Accountability sits with the identity, security, and risk owners who approve the control framework, not just with end users. If policy still mandates outdated rotation or complexity rules, the organisation owns the resulting friction and the weaker security outcomes that follow.
Why This Matters for Security Teams
When password policy conflicts with modern identity standards, the real issue is not user inconvenience. It is control ownership. Identity, security, and risk leaders are accountable for approving policies that match the current threat model, not inherited habits from a human-only era. Outdated rotation and complexity rules can push people toward weaker behaviours while creating a false sense of compliance.
This matters because password policy is often treated as a static baseline, even though modern identity programs increasingly rely on phishing-resistant authentication, centrally managed secrets, and zero standing privilege. NHI Management Group notes that 71% of NHIs are not rotated within recommended time frames in its Ultimate Guide to NHIs, which shows how control design, not just user behaviour, drives security outcomes. The same guide also highlights that 96% of organisations store secrets outside secrets managers, which is exactly where policy drift becomes operational risk.
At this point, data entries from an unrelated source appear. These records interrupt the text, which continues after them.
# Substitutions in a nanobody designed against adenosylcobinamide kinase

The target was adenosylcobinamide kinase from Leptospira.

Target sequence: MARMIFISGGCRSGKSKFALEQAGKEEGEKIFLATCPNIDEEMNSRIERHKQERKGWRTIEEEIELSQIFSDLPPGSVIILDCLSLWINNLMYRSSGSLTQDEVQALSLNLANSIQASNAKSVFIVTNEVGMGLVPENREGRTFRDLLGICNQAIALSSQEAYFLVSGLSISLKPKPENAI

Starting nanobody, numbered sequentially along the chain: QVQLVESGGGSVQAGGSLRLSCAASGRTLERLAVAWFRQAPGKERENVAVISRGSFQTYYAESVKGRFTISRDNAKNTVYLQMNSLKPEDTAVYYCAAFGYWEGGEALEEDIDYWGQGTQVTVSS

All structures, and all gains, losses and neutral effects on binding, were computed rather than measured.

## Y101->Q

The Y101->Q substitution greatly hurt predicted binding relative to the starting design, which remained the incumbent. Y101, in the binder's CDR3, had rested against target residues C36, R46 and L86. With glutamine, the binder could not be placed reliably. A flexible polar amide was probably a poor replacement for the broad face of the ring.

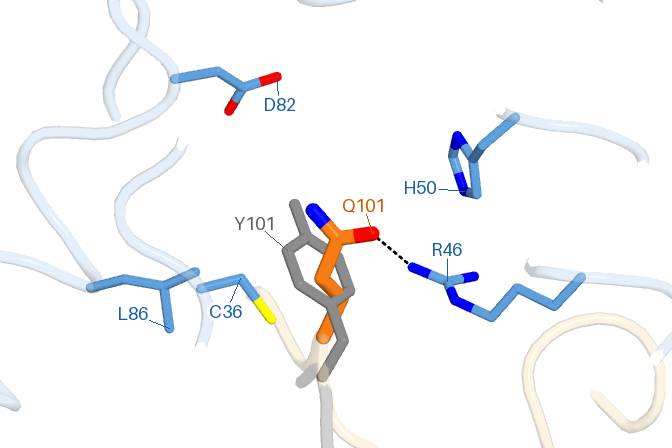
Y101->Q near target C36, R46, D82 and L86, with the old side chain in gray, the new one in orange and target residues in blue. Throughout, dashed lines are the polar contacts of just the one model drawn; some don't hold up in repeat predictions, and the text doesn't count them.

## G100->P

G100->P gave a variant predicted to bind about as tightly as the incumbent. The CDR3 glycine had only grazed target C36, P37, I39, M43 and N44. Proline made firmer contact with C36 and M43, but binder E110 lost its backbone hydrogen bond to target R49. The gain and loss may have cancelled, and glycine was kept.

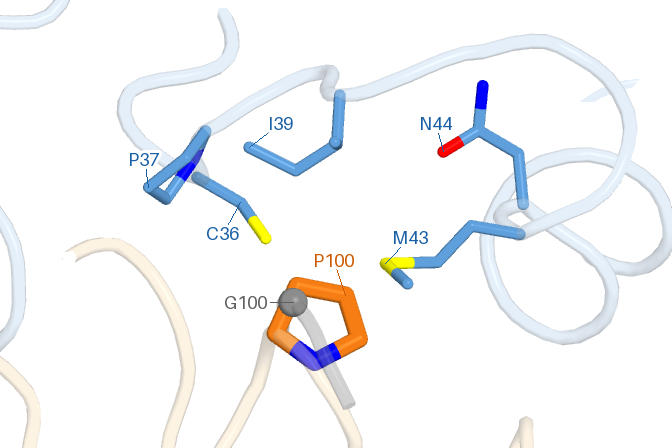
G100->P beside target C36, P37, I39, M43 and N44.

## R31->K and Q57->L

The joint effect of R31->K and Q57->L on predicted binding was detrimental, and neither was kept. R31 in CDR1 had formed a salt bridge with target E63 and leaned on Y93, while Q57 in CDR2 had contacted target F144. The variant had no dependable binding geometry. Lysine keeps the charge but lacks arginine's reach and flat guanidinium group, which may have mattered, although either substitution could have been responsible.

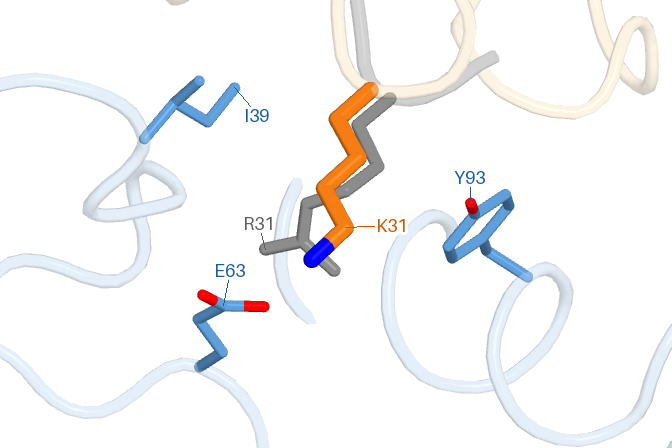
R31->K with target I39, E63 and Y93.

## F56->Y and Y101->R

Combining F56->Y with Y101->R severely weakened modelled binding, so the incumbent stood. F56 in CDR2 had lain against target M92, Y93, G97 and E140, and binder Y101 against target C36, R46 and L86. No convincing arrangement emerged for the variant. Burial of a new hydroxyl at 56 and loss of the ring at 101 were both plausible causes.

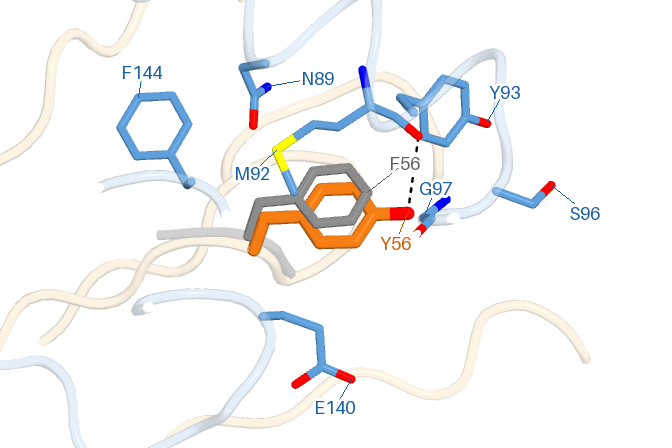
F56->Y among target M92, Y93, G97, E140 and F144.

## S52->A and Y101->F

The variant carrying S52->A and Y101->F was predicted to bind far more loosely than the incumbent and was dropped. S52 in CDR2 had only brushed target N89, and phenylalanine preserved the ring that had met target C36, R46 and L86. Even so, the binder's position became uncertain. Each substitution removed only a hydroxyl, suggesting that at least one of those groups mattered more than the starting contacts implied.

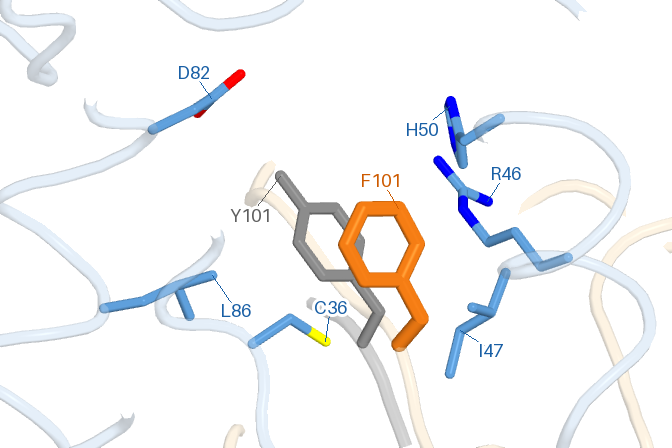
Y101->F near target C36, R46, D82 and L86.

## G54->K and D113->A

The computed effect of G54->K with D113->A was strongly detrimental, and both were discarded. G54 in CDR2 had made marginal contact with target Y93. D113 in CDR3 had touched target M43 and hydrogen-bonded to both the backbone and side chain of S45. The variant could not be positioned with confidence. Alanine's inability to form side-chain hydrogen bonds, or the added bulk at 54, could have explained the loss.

Current guidance from the NIST Cybersecurity Framework 2.0 points practitioners toward accountable governance and continuous improvement rather than rigid legacy rules. In practice, many security teams encounter this failure only after help desk volume rises, emergency exceptions multiply, and the policy becomes ignored rather than enforced.
How It Works in Practice
Accountability starts with the control owner. If the organisation still mandates password expiration, unnecessary complexity requirements, or frequent forced resets, then the identity and security functions own the decision to keep that policy in place. End users may be subject to the control, but they do not own whether the control is fit for purpose.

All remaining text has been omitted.